Records shown ▸
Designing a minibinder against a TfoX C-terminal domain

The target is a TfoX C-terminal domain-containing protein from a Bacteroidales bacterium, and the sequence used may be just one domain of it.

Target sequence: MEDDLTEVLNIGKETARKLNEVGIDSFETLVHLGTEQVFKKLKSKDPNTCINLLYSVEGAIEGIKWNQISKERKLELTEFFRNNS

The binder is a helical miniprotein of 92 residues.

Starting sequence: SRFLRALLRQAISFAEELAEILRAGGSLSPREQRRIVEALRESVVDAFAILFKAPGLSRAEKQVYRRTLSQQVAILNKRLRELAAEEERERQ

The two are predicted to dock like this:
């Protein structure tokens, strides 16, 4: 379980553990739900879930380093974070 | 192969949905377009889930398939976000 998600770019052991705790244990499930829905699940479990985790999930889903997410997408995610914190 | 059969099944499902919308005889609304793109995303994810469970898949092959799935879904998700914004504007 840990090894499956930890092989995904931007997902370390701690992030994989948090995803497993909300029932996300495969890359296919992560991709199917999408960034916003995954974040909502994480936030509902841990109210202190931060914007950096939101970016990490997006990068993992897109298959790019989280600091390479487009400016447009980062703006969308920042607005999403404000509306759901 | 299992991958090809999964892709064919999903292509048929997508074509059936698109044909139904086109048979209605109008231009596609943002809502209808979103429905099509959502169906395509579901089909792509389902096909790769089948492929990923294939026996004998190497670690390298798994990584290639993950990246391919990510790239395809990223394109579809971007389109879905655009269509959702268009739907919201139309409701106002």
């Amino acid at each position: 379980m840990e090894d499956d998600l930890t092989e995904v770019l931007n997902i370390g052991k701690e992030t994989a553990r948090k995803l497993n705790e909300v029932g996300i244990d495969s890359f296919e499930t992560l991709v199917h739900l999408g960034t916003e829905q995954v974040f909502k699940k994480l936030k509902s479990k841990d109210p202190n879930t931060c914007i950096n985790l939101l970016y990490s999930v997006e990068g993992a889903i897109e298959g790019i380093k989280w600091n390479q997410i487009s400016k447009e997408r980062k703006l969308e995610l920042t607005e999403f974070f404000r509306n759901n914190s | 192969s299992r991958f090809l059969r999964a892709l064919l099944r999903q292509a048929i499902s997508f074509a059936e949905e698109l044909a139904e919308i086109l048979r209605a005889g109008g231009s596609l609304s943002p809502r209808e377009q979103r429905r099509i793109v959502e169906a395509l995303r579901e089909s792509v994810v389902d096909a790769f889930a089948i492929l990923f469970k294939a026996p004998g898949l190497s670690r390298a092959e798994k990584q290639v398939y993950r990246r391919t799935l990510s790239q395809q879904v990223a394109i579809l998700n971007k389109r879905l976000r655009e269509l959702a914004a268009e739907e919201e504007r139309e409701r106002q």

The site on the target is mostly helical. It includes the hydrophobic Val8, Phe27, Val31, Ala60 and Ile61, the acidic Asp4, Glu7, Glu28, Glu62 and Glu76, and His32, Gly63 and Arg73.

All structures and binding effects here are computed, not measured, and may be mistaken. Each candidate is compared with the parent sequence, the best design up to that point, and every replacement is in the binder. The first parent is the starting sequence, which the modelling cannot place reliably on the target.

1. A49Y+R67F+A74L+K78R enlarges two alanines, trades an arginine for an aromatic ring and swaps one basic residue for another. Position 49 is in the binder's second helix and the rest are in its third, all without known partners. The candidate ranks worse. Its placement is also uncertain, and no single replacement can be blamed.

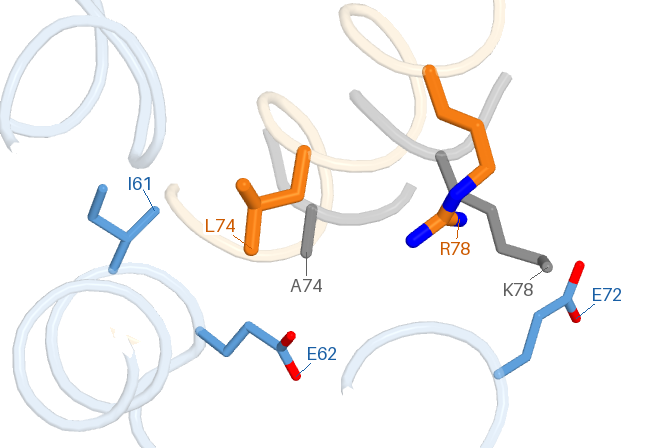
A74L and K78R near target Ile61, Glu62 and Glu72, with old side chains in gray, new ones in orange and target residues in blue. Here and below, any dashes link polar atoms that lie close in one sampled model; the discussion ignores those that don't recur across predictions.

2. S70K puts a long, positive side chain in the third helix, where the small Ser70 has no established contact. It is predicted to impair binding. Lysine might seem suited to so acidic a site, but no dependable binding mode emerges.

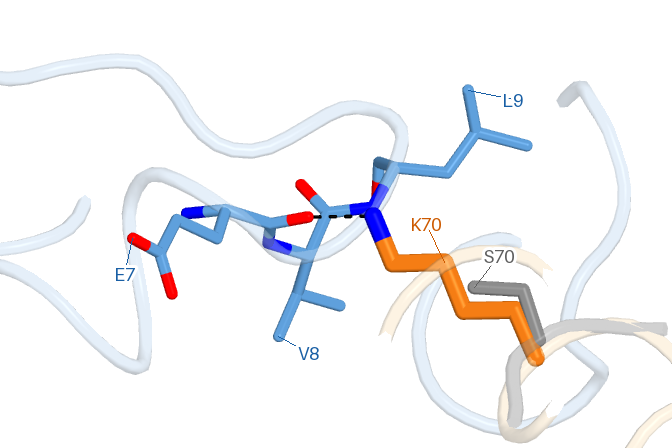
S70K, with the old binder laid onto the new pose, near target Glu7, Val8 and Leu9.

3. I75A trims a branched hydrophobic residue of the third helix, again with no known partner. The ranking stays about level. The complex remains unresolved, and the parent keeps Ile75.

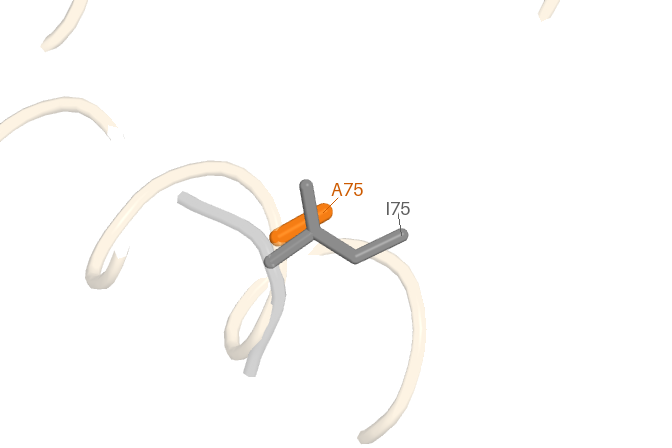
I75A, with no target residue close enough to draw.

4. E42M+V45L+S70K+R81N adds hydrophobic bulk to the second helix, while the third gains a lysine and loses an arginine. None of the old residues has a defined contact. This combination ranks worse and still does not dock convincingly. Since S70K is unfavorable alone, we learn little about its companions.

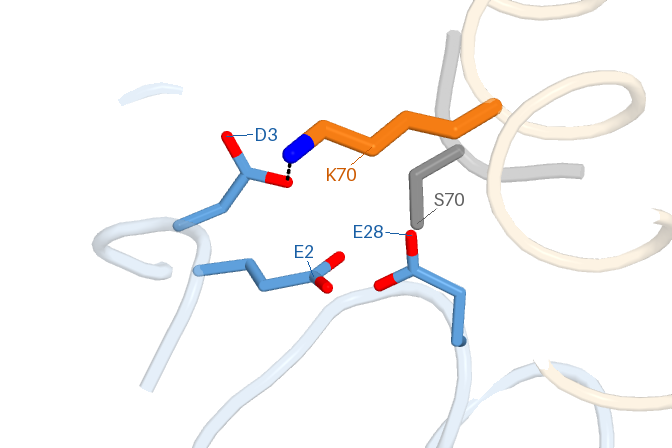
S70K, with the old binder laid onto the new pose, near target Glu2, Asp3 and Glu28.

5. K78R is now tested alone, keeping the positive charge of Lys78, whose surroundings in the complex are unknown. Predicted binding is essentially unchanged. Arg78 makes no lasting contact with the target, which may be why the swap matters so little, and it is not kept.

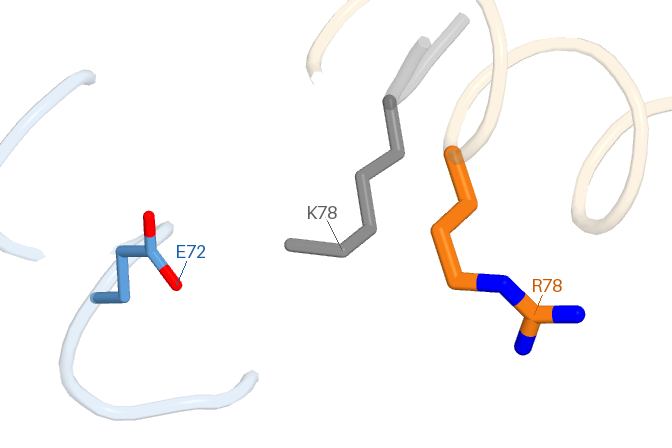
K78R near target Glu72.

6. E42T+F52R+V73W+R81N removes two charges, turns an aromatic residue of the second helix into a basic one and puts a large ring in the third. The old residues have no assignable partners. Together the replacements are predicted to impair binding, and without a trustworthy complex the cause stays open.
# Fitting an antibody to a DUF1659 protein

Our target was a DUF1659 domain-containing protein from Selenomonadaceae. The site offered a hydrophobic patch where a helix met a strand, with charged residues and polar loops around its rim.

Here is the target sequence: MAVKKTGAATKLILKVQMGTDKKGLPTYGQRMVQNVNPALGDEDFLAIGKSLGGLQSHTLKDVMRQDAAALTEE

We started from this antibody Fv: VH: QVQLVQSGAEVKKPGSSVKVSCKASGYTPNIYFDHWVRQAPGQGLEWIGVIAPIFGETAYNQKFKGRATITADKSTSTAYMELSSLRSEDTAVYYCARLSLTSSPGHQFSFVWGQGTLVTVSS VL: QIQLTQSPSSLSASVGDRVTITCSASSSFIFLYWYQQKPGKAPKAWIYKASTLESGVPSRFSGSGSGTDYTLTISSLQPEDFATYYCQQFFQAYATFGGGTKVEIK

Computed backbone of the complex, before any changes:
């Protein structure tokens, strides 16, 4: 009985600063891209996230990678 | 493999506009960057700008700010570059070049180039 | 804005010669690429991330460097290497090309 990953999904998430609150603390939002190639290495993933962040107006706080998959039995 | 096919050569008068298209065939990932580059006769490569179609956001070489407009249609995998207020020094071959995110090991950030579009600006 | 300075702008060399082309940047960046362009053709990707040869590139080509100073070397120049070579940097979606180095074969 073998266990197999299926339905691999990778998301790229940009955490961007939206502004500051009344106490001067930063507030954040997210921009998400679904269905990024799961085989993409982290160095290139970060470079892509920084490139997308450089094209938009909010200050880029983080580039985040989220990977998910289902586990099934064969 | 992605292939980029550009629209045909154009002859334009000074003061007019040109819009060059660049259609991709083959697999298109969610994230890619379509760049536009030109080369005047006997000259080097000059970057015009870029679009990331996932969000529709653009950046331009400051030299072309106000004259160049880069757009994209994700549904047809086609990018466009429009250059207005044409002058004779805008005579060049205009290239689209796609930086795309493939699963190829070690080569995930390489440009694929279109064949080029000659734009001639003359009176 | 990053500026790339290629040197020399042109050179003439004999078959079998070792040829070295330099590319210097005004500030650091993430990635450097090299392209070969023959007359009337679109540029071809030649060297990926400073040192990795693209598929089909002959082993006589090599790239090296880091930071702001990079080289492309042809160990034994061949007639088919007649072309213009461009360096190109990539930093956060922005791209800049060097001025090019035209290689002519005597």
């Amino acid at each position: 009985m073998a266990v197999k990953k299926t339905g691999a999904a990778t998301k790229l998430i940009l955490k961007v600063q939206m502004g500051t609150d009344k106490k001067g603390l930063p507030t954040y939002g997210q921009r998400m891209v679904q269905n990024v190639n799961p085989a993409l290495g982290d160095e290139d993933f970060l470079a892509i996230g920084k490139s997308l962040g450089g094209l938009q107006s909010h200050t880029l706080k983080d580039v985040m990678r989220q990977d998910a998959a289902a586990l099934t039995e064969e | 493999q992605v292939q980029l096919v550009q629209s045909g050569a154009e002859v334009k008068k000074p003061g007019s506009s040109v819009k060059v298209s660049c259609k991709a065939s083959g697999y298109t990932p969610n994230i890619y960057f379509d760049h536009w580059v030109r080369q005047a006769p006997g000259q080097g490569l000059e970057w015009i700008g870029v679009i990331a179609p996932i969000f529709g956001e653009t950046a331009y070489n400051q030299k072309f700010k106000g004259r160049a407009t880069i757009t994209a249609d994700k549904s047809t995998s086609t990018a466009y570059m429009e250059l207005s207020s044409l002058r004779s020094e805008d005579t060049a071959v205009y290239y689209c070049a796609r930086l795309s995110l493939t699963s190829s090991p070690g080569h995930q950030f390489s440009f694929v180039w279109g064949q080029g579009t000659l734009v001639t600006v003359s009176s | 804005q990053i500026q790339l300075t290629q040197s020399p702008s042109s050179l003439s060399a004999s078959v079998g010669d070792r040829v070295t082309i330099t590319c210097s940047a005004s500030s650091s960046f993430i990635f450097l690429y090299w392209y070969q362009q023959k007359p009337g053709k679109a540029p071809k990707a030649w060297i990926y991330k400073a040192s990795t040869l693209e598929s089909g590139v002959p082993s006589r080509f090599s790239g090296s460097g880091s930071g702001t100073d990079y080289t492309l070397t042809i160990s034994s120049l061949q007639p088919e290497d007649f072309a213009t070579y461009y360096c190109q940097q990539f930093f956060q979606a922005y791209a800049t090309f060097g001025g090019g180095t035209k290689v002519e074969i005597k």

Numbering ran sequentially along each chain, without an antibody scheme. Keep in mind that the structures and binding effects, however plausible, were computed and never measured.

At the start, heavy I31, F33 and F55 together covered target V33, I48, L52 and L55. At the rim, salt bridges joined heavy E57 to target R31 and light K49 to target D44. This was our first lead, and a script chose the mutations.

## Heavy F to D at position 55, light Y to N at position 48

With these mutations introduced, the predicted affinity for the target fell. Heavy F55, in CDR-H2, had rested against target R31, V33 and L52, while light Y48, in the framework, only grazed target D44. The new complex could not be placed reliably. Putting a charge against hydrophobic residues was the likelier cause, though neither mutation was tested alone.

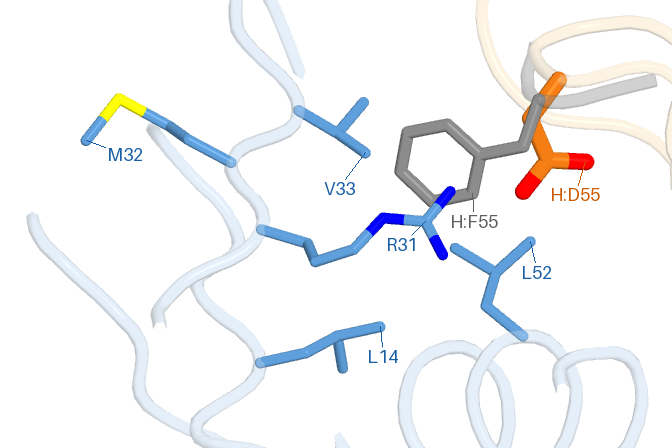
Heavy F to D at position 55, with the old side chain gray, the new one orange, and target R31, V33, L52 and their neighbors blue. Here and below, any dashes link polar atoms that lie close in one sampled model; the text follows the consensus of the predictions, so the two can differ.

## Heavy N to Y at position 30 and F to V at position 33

What is needed ▸
Write out exactly the lines that fall from the line with "I75A, with no" to the line with "4. E42M+V45L+S70K+R81N adds" in the records above, keeping both ends.

Output ▸
I75A, with no target residue close enough to draw.

4. E42M+V45L+S70K+R81N adds hydrophobic bulk to the second helix, while the third gains a lysine and loses an arginine. None of the old residues has a defined contact. This combination ranks worse and still does not dock convincingly. Since S70K is unfavorable alone, we learn little about its companions.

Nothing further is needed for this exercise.